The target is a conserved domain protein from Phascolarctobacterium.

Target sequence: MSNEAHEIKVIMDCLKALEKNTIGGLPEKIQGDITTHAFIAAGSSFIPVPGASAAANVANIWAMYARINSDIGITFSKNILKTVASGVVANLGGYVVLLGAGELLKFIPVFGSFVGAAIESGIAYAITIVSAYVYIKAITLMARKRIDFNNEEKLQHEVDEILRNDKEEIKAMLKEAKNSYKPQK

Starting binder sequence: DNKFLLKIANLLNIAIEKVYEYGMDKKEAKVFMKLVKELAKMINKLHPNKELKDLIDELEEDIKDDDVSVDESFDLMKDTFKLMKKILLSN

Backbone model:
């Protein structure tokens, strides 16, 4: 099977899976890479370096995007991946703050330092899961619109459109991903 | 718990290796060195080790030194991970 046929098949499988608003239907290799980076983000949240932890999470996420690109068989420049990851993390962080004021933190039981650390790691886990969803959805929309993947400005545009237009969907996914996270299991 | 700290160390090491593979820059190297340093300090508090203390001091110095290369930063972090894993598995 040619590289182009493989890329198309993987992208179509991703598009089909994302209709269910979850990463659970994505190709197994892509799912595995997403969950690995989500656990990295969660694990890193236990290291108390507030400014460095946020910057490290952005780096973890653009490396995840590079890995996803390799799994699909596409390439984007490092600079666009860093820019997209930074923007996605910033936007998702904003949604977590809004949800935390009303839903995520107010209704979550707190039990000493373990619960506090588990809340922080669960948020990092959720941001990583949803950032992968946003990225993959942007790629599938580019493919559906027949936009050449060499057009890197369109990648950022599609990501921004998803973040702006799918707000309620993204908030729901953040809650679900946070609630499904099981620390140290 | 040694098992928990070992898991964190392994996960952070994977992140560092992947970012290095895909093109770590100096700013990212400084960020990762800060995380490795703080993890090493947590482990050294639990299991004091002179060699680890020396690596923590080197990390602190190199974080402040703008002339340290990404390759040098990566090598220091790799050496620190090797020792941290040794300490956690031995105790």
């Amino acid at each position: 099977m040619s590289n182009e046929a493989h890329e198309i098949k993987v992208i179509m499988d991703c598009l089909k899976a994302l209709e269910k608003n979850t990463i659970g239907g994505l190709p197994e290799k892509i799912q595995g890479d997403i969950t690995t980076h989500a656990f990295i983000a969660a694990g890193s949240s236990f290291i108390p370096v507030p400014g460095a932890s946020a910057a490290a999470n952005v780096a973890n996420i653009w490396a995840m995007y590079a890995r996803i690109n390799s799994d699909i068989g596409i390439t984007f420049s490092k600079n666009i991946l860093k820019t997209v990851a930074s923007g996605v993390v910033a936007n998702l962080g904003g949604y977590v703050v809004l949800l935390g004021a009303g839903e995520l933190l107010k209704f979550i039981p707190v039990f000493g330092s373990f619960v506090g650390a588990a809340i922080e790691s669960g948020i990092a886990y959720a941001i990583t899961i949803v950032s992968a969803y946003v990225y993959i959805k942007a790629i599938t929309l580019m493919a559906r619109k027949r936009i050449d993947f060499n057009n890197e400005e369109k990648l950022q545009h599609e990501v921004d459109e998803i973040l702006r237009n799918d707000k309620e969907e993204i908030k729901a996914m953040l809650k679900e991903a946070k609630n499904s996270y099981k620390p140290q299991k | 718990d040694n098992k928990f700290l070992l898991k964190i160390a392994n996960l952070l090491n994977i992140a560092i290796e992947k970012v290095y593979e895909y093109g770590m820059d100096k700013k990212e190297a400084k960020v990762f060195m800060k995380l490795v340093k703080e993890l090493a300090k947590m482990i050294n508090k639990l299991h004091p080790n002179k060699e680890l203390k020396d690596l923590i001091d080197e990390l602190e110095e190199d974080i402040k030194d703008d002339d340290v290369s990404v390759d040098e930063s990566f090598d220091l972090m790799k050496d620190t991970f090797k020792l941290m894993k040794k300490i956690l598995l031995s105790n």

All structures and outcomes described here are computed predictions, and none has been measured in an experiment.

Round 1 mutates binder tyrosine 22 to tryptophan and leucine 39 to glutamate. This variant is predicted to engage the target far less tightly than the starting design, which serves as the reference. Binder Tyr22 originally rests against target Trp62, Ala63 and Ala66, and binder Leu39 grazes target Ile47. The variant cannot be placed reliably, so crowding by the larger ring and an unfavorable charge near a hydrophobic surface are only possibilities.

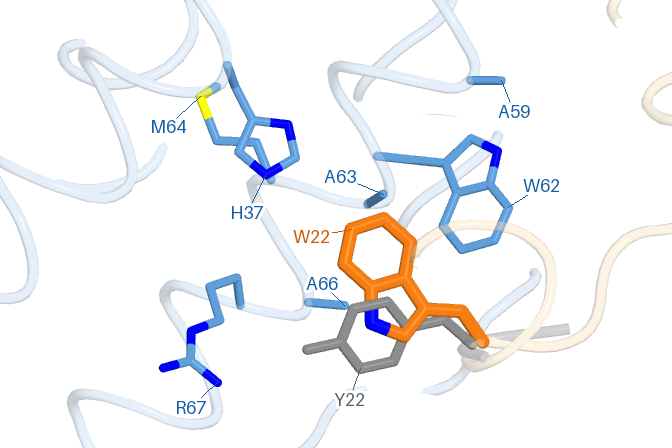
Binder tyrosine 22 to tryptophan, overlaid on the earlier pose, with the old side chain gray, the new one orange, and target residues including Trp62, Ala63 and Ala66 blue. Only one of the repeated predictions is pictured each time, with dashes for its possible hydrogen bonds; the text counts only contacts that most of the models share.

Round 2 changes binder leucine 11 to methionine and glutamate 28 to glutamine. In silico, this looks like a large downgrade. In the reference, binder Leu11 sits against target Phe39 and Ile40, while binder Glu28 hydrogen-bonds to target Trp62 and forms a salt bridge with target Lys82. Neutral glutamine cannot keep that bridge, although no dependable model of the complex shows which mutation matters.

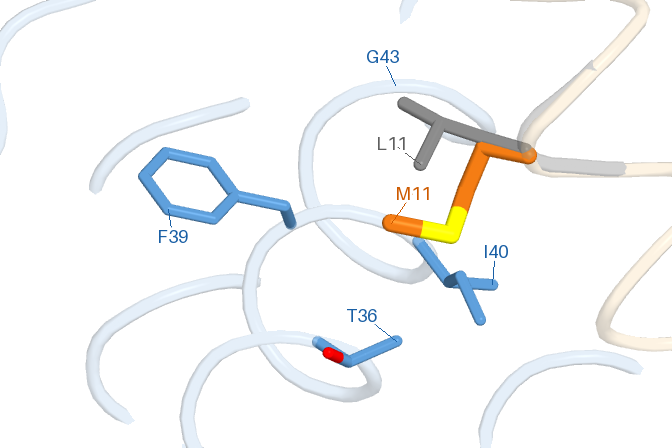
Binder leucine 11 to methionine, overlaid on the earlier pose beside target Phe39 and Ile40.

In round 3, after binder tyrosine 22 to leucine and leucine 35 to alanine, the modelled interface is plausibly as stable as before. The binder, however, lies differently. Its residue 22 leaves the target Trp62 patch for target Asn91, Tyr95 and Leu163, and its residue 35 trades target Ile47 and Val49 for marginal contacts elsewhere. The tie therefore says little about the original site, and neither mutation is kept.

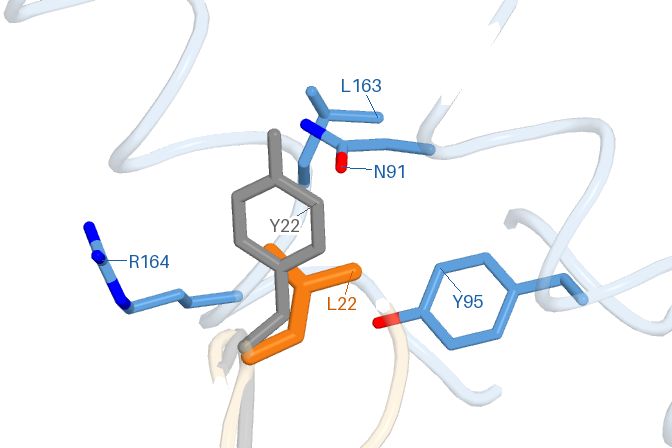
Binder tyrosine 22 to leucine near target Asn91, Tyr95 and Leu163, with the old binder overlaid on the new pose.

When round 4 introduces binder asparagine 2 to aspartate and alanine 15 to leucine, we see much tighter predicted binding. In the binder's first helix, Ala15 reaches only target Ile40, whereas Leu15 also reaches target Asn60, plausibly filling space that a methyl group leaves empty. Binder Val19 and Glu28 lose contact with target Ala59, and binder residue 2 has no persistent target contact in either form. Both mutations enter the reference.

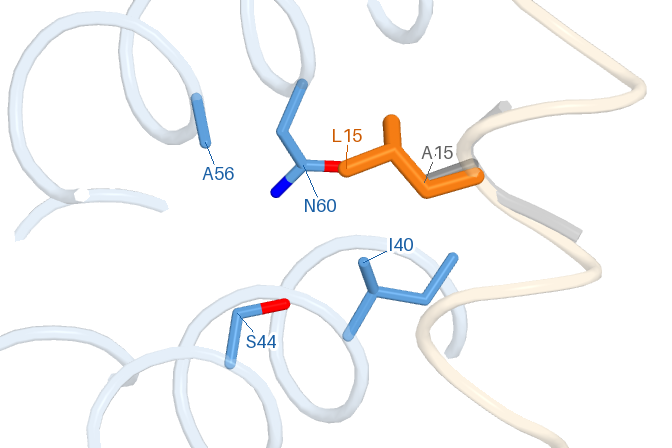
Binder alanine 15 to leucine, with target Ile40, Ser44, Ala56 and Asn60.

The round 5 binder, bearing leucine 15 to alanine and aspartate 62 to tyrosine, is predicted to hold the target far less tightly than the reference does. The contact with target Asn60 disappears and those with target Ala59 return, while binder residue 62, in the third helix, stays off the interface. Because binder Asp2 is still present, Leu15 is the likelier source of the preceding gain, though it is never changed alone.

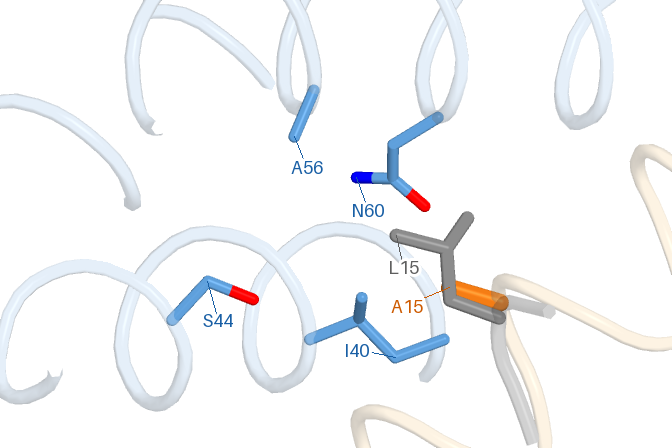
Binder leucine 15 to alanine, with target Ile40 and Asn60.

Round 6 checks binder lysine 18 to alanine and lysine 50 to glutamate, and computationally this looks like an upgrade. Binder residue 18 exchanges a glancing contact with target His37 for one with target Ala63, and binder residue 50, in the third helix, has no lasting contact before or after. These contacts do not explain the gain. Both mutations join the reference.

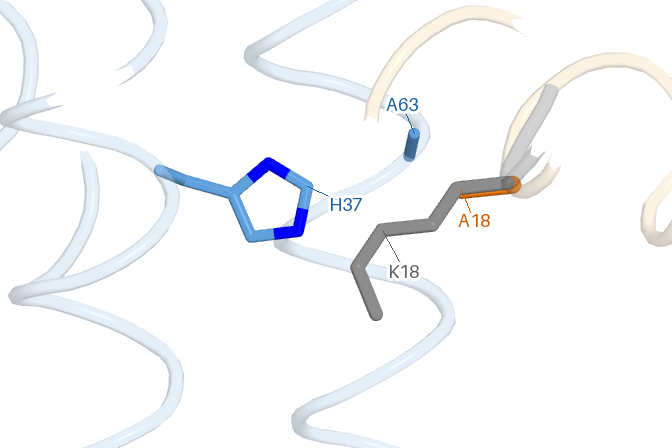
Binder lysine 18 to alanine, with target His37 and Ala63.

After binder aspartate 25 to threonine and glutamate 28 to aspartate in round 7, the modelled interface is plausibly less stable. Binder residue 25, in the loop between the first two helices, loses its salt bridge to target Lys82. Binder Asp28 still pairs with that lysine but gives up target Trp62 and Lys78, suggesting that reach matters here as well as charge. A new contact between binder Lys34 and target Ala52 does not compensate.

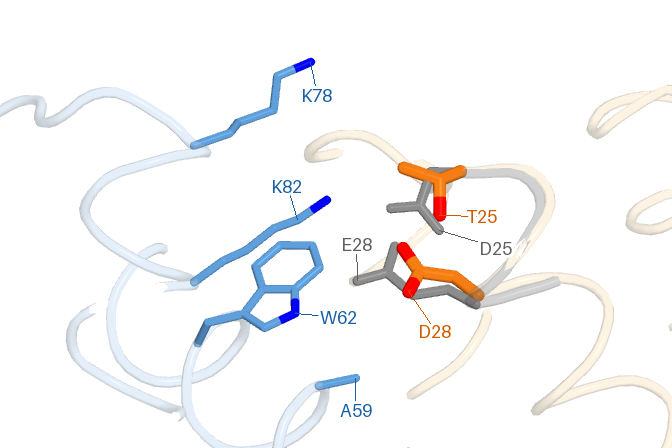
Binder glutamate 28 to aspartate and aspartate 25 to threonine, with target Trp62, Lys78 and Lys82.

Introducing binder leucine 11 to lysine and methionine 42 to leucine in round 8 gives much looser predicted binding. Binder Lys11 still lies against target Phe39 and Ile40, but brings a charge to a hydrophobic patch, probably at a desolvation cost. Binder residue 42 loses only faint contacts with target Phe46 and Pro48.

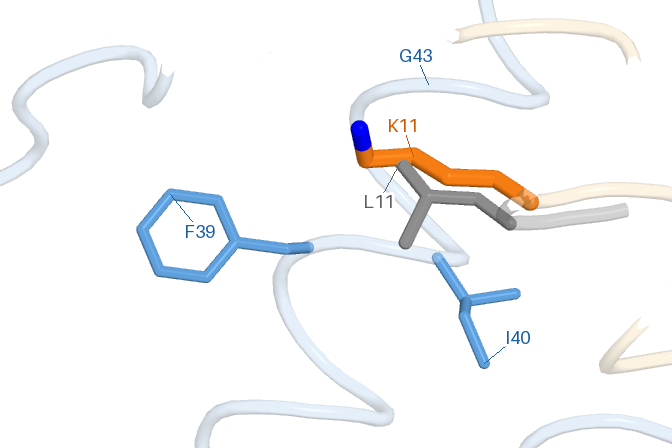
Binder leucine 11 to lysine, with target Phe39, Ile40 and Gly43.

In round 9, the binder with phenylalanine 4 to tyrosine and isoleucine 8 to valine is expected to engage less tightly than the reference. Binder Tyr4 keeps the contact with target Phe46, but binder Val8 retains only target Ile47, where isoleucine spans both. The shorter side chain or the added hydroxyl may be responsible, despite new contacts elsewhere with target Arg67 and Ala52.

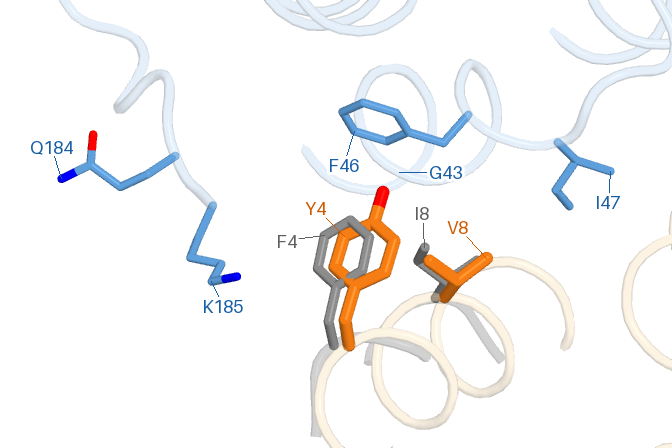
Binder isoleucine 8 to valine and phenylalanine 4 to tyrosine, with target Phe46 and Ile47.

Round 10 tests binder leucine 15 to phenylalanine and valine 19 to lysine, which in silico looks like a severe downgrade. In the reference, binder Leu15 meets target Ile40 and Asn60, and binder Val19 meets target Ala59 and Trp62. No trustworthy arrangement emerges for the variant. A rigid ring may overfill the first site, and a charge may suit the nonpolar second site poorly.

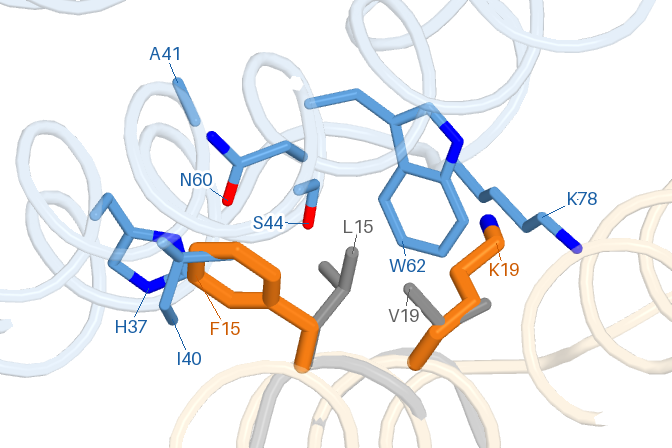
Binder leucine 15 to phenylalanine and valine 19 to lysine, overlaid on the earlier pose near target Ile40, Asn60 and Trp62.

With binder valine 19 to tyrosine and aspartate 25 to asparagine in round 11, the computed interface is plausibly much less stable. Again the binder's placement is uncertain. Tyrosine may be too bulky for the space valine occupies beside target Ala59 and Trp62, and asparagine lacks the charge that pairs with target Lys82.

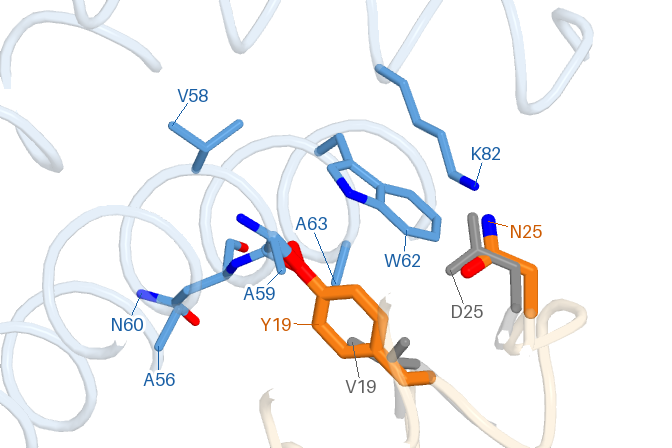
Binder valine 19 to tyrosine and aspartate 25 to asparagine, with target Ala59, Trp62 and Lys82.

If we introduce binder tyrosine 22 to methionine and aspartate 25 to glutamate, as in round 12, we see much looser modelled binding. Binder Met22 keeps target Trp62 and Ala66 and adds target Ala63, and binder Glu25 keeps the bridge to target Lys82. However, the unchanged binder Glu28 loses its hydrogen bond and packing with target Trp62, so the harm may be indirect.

- [EXERCISE REQUIREMENTS] Scan the entries above for the string "while", and copy every line where it turns up.

- [FINISHED TASK]
Round 2 changes binder leucine 11 to methionine and glutamate 28 to glutamine. In silico, this looks like a large downgrade. In the reference, binder Leu11 sits against target Phe39 and Ile40, while binder Glu28 hydrogen-bonds to target Trp62 and forms a salt bridge with target Lys82. Neutral glutamine cannot keep that bridge, although no dependable model of the complex shows which mutation matters.
The round 5 binder, bearing leucine 15 to alanine and aspartate 62 to tyrosine, is predicted to hold the target far less tightly than the reference does. The contact with target Asn60 disappears and those with target Ala59 return, while binder residue 62, in the third helix, stays off the interface. Because binder Asp2 is still present, Leu15 is the likelier source of the preceding gain, though it is never changed alone.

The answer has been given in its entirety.